The research found that cells called early lymphoid progenitors, which are responsible for producing T cells and B cells, thrive in an environment known as an osteoblastic niche. The investigation, published online today in Nature and led by Dr. Sean Morrison, also establishes a promising approach for scientists to map the entire blood-forming system.
Scientists already know how to manufacture large quantities of stem cells that give rise to the nervous system, skin, and other tissues. But they have been unable to make blood-forming stem cells in a laboratory, in part because of a lack of understanding about the niche in which blood-forming stem cells and other progenitor cells reside in the body.
“We believe this research moves us one step closer toward the development of cell therapies in the blood-forming system that don’t exist today,” said Dr. Morrison, Director of the Institute and Professor of Pediatrics at UT Southwestern Medical Center. “In understanding the environments for blood-forming stem cells and those of different kinds of progenitor cells, we can work toward reproducing those environments in the lab and growing cells that can be transplanted to treat a host of medical conditions.”

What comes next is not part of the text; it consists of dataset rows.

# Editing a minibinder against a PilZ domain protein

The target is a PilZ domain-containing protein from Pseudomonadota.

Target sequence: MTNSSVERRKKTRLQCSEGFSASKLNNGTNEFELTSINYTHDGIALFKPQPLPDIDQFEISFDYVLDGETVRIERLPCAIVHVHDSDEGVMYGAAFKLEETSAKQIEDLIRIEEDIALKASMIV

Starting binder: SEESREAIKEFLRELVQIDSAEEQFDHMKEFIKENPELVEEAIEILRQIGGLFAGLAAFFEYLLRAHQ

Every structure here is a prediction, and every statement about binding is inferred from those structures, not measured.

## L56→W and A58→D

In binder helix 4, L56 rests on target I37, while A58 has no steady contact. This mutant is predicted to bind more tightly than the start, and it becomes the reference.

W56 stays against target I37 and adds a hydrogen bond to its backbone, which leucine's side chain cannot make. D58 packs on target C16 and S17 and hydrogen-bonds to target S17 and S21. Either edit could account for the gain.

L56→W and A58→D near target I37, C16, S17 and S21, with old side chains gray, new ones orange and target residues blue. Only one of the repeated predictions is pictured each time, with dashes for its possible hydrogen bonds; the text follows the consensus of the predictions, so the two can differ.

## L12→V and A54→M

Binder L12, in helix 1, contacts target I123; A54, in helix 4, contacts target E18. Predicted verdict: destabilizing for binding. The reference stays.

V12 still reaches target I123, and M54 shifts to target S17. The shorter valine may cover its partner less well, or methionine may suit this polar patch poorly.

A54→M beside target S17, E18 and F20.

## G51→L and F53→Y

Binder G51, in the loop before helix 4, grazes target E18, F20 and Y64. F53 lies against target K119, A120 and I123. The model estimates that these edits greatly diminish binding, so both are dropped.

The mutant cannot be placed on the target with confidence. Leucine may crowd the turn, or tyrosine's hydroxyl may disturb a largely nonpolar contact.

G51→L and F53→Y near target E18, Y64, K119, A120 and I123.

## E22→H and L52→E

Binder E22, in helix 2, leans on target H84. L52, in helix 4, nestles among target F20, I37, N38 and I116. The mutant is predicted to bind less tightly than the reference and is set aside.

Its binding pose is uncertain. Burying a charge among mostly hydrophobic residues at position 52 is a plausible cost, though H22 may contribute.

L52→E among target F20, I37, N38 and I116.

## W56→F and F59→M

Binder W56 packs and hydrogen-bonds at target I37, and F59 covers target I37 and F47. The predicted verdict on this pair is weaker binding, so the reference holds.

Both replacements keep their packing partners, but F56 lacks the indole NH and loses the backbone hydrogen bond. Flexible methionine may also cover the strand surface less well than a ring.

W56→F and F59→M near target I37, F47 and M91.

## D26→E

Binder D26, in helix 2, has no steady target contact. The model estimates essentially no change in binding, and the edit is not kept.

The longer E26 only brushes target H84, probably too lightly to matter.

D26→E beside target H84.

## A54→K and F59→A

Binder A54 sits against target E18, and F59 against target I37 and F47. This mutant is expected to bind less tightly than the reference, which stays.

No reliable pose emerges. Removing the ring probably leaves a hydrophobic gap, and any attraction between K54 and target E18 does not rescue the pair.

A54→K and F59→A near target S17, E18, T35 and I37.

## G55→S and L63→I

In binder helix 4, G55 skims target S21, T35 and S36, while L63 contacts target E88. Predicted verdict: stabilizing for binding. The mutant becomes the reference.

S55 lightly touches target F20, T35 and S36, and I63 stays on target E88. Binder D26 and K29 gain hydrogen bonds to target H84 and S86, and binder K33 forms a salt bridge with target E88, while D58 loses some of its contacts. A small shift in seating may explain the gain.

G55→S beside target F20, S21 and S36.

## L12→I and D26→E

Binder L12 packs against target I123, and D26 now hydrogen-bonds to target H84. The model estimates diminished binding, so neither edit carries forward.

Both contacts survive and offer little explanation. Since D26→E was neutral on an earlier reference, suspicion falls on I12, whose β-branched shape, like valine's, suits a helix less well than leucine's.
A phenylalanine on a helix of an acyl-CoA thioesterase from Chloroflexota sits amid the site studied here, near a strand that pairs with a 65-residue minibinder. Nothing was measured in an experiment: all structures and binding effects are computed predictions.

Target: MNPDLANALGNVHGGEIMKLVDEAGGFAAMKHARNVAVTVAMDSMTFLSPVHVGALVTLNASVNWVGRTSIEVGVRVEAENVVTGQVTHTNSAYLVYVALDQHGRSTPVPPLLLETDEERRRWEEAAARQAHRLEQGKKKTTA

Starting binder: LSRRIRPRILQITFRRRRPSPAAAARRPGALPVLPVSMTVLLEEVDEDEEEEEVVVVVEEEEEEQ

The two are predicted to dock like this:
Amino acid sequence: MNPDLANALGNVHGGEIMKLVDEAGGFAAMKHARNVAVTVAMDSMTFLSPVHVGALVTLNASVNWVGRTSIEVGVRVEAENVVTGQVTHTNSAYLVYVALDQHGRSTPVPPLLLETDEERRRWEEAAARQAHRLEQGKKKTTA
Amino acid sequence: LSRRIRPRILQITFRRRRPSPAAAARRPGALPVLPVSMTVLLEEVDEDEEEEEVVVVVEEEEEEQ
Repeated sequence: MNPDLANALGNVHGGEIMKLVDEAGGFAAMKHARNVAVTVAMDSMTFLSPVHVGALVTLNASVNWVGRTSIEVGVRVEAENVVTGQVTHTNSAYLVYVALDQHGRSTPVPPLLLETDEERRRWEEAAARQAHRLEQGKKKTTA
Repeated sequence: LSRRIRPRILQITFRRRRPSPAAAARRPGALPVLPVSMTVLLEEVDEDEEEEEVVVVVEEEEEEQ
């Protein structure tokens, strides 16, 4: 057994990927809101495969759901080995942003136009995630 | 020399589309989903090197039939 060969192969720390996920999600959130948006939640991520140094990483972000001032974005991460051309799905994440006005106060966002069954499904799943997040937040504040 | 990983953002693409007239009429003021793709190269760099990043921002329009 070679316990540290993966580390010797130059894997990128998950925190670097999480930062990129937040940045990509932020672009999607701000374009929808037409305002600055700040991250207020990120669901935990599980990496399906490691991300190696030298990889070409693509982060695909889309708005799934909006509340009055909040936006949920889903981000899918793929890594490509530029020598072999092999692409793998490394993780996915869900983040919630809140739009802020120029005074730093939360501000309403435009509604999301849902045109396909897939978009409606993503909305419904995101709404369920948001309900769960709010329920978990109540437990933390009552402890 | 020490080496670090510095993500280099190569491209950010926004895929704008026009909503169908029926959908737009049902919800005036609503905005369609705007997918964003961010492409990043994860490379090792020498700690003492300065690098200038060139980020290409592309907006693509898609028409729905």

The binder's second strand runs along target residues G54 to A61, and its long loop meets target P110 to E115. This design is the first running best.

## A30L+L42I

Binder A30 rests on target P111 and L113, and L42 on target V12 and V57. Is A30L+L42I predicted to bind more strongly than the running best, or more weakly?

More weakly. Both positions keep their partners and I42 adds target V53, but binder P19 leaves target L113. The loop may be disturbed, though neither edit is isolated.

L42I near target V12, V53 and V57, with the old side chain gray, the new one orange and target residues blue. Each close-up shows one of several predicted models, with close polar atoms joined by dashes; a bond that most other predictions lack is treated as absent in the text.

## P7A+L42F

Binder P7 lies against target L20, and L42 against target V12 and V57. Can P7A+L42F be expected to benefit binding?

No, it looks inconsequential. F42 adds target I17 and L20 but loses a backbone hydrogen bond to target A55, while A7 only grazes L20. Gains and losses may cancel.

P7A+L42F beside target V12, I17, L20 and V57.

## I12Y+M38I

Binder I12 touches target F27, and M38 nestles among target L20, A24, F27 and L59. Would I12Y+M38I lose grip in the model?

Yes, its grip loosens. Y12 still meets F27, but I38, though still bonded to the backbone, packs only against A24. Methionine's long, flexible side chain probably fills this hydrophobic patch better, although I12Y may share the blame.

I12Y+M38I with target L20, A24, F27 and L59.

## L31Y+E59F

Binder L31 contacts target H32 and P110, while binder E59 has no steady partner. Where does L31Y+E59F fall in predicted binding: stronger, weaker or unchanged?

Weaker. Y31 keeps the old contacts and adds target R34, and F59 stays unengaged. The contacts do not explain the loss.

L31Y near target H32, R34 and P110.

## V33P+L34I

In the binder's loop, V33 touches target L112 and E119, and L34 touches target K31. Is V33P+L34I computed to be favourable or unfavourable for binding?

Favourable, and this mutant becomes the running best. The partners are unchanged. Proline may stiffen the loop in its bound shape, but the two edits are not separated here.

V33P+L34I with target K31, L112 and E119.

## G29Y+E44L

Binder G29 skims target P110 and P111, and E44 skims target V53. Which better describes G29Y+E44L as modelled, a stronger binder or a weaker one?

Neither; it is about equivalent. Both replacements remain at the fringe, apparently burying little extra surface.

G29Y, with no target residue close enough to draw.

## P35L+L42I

These findings eventually may help increase the safety and effectiveness of bone-marrow transplants, such as those needed after healthy marrow is destroyed by radiation or chemotherapy treatments for childhood leukemia, Dr. Morrison said. The findings also may have implications for treating illnesses associated with loss of infection-fighting cells, such as HIV and severe combined immunodeficiency disease, better known as bubble boy disease.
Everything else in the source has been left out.